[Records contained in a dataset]
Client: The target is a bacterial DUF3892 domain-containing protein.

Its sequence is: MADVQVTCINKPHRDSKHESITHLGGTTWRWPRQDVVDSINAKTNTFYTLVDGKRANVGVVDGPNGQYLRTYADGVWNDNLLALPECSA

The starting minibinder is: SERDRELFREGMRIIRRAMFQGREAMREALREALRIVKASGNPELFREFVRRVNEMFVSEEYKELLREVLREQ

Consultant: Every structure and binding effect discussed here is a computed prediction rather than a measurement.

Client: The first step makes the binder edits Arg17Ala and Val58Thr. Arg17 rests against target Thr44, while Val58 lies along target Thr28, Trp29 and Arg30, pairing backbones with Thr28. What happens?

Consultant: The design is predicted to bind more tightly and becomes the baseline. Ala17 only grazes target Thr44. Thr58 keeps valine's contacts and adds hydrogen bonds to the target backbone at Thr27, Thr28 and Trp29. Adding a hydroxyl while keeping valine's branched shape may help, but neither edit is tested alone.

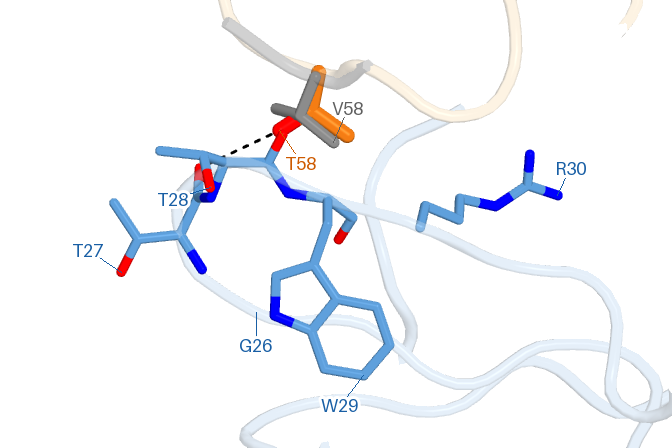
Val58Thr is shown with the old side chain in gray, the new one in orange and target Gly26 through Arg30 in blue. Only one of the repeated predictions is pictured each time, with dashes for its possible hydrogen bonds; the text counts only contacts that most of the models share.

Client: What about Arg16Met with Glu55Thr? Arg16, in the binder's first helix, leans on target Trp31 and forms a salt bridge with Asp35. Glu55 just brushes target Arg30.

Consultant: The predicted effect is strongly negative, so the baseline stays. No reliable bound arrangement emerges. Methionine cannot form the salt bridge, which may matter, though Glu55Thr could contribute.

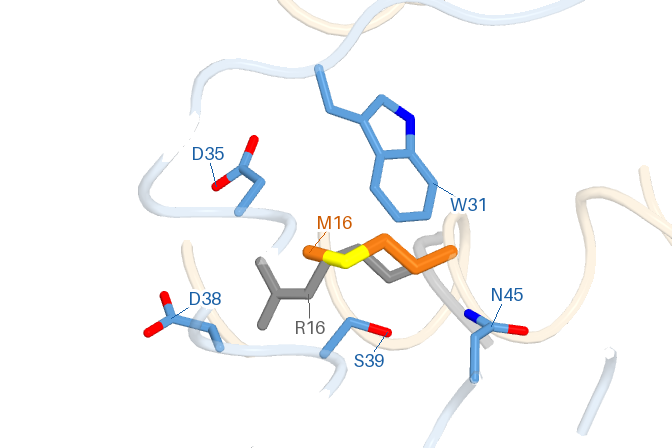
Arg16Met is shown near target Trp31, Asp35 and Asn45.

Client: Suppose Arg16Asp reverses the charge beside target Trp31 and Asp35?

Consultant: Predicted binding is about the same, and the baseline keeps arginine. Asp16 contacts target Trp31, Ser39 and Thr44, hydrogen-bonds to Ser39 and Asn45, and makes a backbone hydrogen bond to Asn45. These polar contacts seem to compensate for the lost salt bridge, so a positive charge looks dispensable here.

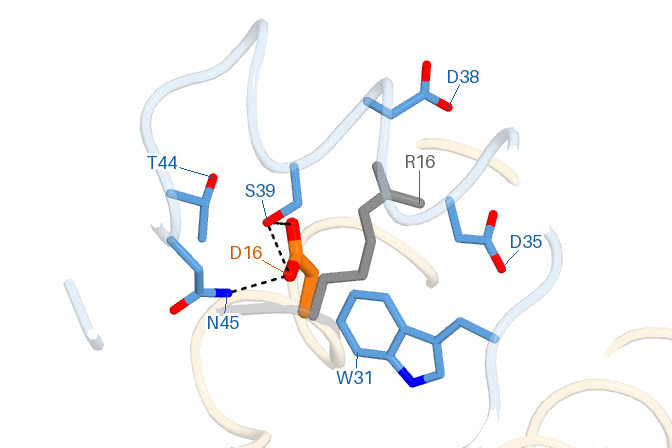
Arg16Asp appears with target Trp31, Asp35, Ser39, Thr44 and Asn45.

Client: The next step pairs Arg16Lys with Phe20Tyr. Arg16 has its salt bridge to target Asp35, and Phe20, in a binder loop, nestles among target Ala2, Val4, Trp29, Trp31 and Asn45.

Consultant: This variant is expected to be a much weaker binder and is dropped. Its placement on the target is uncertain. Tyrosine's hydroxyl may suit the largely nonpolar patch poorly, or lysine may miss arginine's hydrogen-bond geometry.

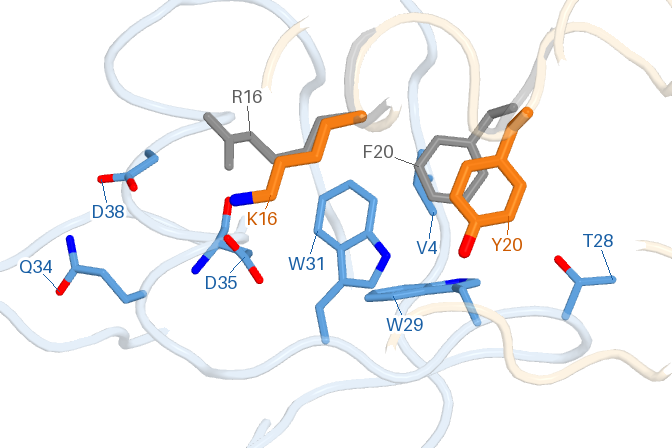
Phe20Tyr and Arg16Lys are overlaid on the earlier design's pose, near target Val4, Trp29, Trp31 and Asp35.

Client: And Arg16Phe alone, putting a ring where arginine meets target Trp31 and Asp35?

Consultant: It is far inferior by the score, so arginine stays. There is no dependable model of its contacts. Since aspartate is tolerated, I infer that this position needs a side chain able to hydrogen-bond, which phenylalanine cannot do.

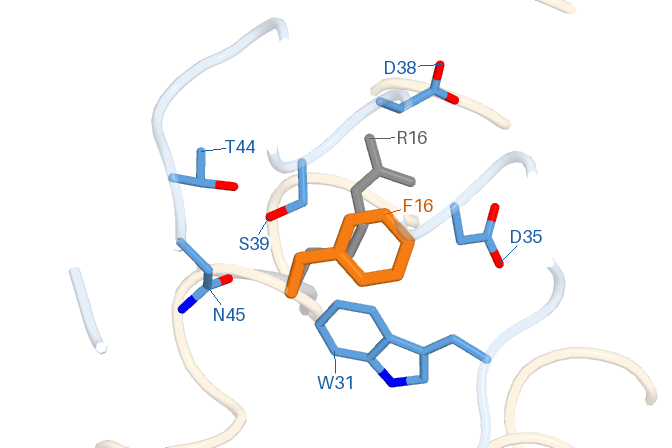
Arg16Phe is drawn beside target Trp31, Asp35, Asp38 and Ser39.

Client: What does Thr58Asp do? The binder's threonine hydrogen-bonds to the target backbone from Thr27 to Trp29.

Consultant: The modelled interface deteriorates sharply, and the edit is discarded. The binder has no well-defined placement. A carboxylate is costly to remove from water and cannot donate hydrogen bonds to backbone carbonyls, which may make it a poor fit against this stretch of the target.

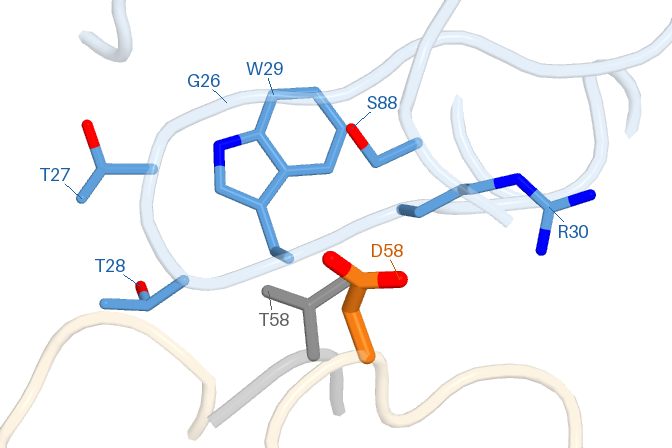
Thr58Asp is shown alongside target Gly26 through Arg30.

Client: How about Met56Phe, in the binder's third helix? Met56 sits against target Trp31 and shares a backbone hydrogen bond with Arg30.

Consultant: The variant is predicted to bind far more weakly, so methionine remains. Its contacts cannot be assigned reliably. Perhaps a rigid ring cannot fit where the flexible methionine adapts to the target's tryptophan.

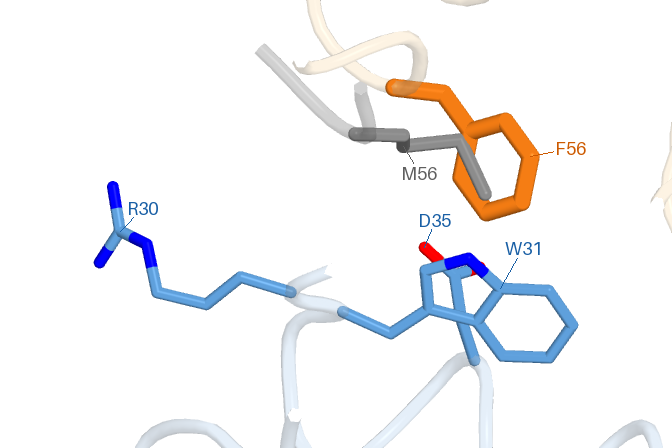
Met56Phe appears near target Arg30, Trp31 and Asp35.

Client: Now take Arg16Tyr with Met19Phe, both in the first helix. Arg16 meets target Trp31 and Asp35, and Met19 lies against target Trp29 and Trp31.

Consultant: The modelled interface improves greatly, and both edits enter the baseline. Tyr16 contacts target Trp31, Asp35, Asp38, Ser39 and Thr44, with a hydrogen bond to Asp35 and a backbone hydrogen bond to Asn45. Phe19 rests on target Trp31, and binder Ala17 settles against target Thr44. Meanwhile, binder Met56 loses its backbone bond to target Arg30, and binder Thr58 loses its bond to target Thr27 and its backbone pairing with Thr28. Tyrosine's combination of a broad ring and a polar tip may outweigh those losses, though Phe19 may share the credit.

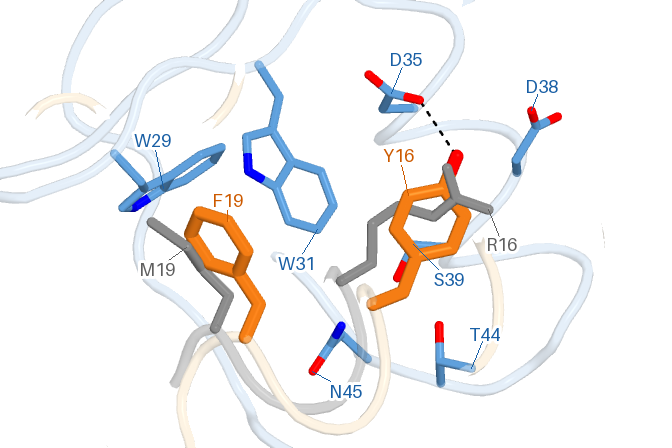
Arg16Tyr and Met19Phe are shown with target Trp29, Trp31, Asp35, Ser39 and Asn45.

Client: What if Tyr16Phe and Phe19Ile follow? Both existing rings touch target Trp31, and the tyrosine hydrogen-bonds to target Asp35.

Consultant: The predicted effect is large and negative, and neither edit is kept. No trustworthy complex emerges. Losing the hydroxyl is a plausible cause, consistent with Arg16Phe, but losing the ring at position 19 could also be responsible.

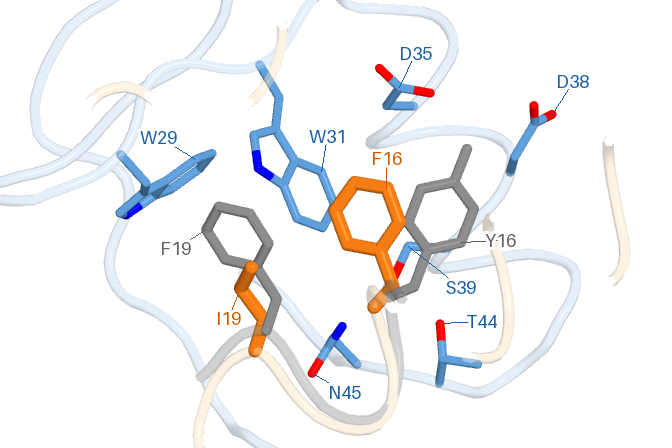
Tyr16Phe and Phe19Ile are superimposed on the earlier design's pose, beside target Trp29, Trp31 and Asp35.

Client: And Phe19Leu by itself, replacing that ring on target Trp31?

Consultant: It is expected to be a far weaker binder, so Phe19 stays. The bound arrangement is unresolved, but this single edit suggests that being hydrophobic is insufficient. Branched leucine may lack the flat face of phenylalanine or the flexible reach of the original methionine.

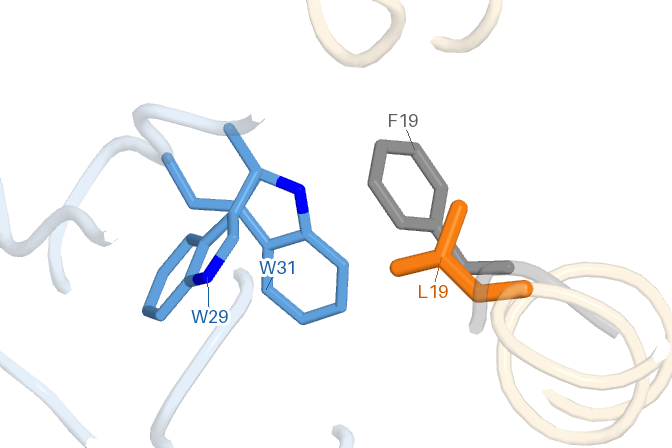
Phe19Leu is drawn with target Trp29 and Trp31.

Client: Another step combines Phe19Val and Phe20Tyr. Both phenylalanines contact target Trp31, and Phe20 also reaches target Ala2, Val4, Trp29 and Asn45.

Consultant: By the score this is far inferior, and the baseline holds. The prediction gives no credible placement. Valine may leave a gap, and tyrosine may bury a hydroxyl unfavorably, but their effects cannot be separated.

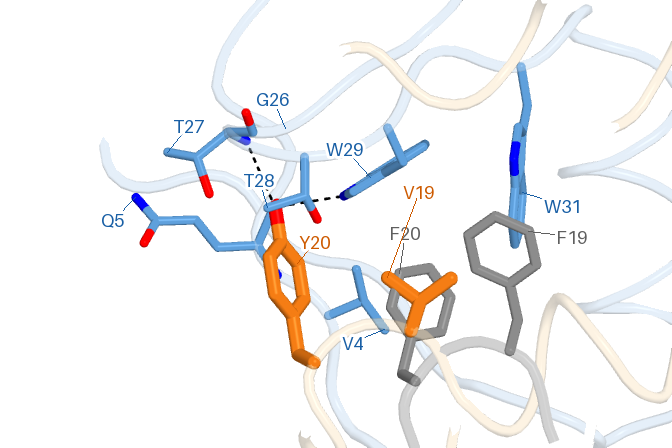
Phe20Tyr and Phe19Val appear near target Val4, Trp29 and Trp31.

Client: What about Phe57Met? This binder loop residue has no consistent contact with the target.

* _Task_
After locating the line with "The starting minibinder" above, return that line and every later line through the one with "Client: The first", word for word and with nothing else.

* _Answer space_
The starting minibinder is: SERDRELFREGMRIIRRAMFQGREAMREALREALRIVKASGNPELFREFVRRVNEMFVSEEYKELLREVLREQ

Consultant: Every structure and binding effect discussed here is a computed prediction rather than a measurement.

Client: The first step makes the binder edits Arg17Ala and Val58Thr. Arg17 rests against target Thr44, while Val58 lies along target Thr28, Trp29 and Arg30, pairing backbones with Thr28. What happens?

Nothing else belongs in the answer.